Calling Erma Bombeck
Saturday, August 09, 2008
When I was a kid, I spent a large portions of my summers with my grandparents. My mother was a single parent and it was the safe and cheap thing to do - send us to Grandma and Grandpa for the summer. In hindsight, it was a great gift. My grandparents had an almond (pronounced Ahh-mond - the "L" is silent when the nuts are on the ground) orchard. I learned to drive tractor long before I drove a car, swam in the ditches even though Grandma and Grandpa had a perfectly good pool, had frog races, worked in the garden, and had the BEST mud pie palace ever! Most importantly, I learned great lessons from my grandparents. Both are depression era people and they taught me the importance of being able to feed oneself, being a good steward of one's resources (not that I have not made my share of mistakes), being a person of your word, and having character. I learned practical items as well such as sewing, needle arts, canning, etc. They are a huge reason that I moved way out to the country so that I could give my kids part of what they gave me.

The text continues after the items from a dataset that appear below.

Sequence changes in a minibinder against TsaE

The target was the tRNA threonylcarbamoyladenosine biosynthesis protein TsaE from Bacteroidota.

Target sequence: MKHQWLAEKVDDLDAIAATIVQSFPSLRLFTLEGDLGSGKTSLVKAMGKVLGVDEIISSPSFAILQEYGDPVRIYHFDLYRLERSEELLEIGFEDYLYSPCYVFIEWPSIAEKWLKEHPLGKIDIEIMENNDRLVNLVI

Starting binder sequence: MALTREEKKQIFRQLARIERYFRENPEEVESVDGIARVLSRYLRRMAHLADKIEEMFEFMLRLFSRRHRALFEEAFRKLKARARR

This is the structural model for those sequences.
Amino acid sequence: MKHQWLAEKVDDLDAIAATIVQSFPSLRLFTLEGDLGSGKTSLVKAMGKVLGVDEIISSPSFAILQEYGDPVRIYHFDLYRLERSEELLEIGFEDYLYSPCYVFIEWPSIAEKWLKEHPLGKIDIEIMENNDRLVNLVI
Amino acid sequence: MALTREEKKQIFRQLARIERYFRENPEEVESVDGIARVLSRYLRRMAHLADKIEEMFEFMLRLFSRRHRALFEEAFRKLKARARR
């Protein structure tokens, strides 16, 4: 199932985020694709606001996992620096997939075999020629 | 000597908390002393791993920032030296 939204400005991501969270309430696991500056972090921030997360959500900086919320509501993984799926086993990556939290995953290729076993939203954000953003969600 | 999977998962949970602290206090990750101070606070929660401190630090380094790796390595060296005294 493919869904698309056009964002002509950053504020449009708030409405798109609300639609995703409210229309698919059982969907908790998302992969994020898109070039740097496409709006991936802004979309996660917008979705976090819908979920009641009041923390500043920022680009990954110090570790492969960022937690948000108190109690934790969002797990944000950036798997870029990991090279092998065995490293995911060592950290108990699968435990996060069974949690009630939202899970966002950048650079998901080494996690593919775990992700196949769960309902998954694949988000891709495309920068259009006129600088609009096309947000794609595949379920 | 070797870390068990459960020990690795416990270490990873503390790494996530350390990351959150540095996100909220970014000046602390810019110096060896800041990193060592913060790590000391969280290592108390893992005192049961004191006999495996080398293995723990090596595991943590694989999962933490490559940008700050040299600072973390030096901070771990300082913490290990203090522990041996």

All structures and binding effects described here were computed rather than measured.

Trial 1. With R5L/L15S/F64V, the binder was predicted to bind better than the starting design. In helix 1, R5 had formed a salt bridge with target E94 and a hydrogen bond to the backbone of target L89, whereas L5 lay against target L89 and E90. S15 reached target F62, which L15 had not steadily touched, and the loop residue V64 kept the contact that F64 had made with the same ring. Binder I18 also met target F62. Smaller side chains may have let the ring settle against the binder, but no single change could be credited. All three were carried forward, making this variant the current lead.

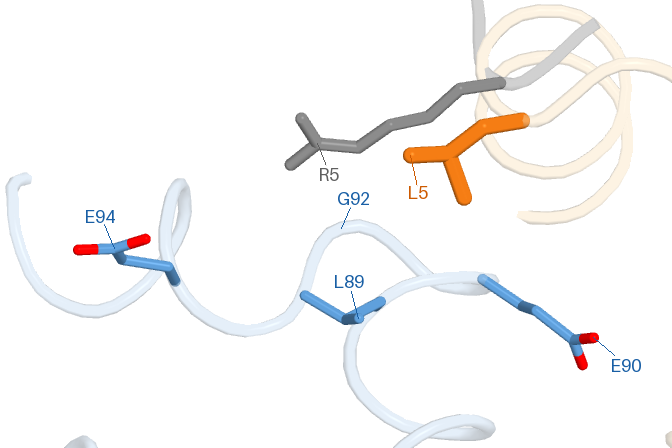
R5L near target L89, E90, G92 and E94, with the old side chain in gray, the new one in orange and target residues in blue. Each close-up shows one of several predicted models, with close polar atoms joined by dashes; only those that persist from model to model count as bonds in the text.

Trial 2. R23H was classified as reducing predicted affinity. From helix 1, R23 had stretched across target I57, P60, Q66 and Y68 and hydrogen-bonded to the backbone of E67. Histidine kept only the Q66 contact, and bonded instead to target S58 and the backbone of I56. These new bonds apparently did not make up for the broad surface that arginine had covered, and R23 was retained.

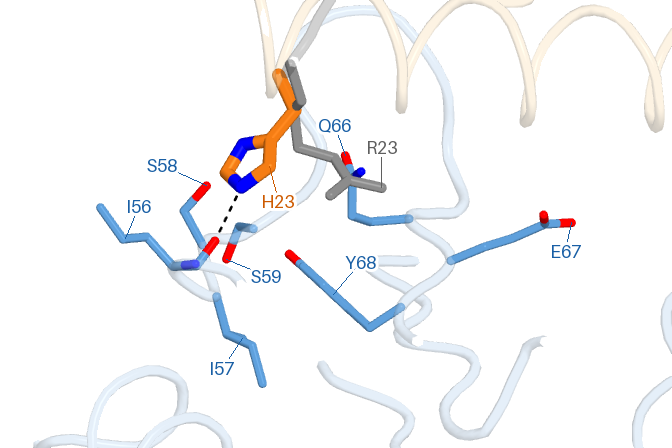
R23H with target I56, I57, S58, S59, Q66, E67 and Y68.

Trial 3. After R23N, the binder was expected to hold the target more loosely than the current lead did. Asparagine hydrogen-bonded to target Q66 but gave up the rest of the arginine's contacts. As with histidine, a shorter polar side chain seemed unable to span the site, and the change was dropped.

Grandma read (and still does) all the time. But her bookshelf had mostly good for the soul type of books. There were a few novels, but her collection consisted of what would be called Chicken Soup for the Soul kind of books long before they were the rage. There were a lot of books on the bible and bible study, but as a kid, the books I liked best to sit and talk with Grandma about were the Erma Bombeck books or newspaper editorials. Erma was like a part of the kitchen, the green swivel dinnette chairs, and my grandparent's black coffee in the morning.
Secretly, I wanted to grow up to be like Erma. She was that trusted friend so said the truth but said it in a very down to earth way without being mean. Heck, she had the best job in the world...being herself!

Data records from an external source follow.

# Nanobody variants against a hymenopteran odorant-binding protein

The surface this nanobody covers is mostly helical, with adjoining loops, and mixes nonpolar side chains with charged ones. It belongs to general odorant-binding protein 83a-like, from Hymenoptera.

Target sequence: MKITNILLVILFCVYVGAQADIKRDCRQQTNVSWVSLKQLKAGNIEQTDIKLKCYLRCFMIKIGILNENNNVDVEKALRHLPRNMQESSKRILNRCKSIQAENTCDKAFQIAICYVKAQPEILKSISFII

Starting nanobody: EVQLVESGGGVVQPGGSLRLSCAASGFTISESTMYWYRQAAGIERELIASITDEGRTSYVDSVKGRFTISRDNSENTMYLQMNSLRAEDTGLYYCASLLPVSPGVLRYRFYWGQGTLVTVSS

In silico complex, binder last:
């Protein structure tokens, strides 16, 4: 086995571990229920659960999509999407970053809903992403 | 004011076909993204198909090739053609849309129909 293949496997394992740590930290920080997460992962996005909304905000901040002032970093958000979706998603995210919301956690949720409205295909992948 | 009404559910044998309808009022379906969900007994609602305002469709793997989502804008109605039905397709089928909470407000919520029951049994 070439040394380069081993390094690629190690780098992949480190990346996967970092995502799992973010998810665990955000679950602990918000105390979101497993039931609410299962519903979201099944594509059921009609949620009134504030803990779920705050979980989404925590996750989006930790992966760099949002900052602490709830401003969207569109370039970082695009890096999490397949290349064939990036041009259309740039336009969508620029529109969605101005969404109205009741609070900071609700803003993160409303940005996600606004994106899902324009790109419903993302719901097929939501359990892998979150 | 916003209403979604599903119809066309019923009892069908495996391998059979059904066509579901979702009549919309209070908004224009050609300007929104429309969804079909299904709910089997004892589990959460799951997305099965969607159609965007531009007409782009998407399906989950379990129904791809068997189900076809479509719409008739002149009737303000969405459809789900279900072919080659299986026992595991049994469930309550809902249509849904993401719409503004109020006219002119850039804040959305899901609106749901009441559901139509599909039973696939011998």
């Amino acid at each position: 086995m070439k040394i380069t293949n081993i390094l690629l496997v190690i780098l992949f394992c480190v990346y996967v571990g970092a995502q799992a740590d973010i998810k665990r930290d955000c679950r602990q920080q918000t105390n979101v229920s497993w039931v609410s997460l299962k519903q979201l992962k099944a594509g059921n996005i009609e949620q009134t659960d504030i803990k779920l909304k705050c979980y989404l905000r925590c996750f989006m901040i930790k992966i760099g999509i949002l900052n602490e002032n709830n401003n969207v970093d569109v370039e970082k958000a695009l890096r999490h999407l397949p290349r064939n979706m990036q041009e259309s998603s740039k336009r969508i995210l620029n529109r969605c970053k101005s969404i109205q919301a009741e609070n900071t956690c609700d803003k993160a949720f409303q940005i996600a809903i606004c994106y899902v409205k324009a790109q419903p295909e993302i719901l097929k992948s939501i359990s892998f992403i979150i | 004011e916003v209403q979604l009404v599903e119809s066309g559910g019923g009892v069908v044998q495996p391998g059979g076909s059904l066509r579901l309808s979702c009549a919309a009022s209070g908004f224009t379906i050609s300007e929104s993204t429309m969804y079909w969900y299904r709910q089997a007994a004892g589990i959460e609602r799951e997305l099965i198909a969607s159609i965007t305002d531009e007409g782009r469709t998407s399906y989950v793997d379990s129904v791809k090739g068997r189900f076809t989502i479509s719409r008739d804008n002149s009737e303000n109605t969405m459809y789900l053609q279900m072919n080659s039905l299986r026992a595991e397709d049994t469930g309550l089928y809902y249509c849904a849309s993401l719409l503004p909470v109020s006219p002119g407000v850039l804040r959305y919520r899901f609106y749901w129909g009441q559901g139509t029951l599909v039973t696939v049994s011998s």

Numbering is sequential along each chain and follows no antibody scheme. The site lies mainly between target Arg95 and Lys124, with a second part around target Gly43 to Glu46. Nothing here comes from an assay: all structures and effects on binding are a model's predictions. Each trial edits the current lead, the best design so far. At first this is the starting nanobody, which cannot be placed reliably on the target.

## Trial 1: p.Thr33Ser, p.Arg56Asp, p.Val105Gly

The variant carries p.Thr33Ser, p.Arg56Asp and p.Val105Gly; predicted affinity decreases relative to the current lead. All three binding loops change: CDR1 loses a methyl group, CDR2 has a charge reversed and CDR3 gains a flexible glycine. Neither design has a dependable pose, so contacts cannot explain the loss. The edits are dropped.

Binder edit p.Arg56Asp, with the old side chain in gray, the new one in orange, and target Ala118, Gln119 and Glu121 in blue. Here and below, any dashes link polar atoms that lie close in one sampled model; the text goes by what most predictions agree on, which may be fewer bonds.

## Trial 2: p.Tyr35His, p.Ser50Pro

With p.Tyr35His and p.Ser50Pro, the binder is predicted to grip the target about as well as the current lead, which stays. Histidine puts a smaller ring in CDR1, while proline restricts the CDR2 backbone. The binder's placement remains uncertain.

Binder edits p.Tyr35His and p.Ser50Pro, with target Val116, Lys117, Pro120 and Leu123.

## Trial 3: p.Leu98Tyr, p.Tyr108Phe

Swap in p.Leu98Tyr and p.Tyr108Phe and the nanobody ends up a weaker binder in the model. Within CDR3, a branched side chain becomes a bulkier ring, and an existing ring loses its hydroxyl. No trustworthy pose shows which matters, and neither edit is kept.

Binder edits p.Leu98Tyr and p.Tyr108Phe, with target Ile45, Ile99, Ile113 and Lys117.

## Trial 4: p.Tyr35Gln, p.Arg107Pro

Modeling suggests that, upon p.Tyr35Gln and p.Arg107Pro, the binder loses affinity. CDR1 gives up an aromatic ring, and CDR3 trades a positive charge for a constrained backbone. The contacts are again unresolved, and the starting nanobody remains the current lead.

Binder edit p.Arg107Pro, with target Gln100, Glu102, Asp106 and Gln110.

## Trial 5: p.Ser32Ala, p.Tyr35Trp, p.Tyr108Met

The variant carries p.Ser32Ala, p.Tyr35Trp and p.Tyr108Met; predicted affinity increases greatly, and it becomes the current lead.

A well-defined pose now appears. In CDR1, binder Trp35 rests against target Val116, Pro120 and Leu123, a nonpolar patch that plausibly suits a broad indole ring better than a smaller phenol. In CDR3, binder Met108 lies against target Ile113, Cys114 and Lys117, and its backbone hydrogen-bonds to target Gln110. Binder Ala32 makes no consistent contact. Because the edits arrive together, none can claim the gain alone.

My favorite Erma-ism was the title of one of her books --- the grass is always greener over the septic tank.
That phrase has been rolling around in my head a lot this week. Why is the grass greener over the septic tank?---Duh, the "fertilization". And I have had an abundance of "fertilizer" running around this week. In helping to get 12 tons out of the field before the rain (thanks to the 2 friends who stopped by to lend a hand) - I found myself comparing my ability to move the bales to my husband (who is more fit and handles appliances for a living). After all, if he can dead lift the weight of a bale of hay to his chest level (they are 65-100 lbs each), I should be able to do the same. If he can toss them up to the bed of the lifted truck, so should I (never mind that that he is 6 foot 1 and I am 5 foot 1). I found myself apologizing to him for not doing more. Not to mention the battle with the metal box (scale). For allll that hard work...the scale barely budged!

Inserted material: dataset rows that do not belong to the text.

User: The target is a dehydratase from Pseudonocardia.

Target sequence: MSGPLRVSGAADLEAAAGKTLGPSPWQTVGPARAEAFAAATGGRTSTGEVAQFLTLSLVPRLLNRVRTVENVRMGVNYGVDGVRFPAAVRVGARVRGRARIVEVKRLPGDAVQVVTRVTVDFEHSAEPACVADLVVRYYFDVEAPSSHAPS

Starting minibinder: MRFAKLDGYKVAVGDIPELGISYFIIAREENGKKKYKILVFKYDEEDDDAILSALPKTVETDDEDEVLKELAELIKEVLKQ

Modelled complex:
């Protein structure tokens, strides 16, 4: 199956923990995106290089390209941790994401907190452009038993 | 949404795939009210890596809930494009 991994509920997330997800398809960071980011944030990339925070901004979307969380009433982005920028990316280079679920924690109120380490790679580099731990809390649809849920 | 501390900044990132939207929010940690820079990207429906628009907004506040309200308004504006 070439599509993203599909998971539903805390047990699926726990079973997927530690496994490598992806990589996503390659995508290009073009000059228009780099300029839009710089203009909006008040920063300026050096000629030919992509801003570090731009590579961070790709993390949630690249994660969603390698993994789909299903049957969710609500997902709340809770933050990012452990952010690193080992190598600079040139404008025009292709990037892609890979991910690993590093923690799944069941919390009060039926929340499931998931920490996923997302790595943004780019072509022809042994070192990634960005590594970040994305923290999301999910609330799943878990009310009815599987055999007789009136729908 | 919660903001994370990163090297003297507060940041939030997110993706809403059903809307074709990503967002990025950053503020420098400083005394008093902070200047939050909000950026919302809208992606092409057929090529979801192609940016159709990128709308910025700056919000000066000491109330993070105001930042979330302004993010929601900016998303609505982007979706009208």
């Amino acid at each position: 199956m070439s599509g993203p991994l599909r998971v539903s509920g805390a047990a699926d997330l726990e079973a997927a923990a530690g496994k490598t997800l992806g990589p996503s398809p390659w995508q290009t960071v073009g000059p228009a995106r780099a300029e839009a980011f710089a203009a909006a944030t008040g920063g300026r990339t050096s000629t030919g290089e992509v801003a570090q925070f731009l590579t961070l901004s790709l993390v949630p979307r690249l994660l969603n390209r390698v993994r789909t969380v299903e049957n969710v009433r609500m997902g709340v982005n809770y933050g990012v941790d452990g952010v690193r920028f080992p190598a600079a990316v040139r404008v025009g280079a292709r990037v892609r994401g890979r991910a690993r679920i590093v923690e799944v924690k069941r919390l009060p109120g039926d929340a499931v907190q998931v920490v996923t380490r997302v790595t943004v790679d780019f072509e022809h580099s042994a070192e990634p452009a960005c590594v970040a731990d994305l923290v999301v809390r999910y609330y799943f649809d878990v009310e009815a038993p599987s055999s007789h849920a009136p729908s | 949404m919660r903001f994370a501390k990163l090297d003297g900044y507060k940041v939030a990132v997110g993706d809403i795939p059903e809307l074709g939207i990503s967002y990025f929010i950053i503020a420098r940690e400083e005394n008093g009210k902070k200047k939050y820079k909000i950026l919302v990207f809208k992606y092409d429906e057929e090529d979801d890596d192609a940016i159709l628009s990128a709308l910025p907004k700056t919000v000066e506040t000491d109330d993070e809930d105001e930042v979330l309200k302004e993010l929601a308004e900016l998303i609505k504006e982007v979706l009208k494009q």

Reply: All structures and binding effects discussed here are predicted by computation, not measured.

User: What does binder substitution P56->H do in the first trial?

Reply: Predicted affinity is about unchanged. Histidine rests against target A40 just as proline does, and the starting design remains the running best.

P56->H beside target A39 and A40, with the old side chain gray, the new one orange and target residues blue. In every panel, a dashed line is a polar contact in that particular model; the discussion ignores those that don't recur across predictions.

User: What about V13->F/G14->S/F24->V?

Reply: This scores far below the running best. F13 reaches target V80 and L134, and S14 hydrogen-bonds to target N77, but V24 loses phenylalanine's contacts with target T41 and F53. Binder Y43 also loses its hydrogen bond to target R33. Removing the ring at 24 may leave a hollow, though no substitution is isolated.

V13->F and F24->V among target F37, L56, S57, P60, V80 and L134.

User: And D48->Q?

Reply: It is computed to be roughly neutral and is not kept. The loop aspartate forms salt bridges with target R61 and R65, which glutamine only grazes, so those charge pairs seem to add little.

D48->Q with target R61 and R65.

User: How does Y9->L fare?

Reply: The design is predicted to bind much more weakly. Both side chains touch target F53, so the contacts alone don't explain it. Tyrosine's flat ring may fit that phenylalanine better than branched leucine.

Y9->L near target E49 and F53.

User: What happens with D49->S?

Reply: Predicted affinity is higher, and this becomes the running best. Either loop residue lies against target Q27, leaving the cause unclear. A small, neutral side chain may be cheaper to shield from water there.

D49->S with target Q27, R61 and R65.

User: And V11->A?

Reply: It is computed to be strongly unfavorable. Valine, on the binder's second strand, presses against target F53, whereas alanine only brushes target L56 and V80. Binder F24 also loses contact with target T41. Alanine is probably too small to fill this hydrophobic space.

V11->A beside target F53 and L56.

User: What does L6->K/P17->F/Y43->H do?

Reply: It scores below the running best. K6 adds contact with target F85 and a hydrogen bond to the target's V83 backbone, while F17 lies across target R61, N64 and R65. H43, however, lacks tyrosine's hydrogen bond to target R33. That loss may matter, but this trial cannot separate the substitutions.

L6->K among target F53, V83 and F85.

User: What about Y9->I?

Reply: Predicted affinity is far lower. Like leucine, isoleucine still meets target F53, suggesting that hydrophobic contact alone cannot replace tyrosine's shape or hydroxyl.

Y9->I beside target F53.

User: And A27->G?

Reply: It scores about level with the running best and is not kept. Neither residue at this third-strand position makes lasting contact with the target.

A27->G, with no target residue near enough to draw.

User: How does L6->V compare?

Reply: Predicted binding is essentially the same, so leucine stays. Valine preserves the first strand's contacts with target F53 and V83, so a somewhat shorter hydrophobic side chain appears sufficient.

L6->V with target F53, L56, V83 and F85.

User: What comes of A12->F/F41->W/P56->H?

Part of me felt that same discouragement of why bother...and then Erma's "voice" came sneaking in. My stinking thinking aka fertilizer was cropping up loads of green grass....from the outside it looked good..but the source sure did stink to high heaven and not a bit would help.
I stopped and thought what would Erma do - take stock of what was really going on and not focus on the green grass. What was really going on was a questioning of my worth and fears that my husband would not think I had done enough, disgust with my body taht I had allowed it to get to this point where I no longer recognize it, that I was not getting the instant big reward on the scale.
I shared my thoughts with my husband who reminded me thta I am not in the same shape he is in, that he still loves me, and that I never quit. It would have been easy to say that it was too hard. But I didn't. That there is more to getting healthy than just what a scale says. In his eyes, I did just fine and that to him I am beautiful.
So what now --- the grass is always green over the septic tank. But that does not have to be the only place. So Erma, keep an eye on me and my thoughts in check while I go see what else I can turn green - and not just from shoveling my "fertilizer".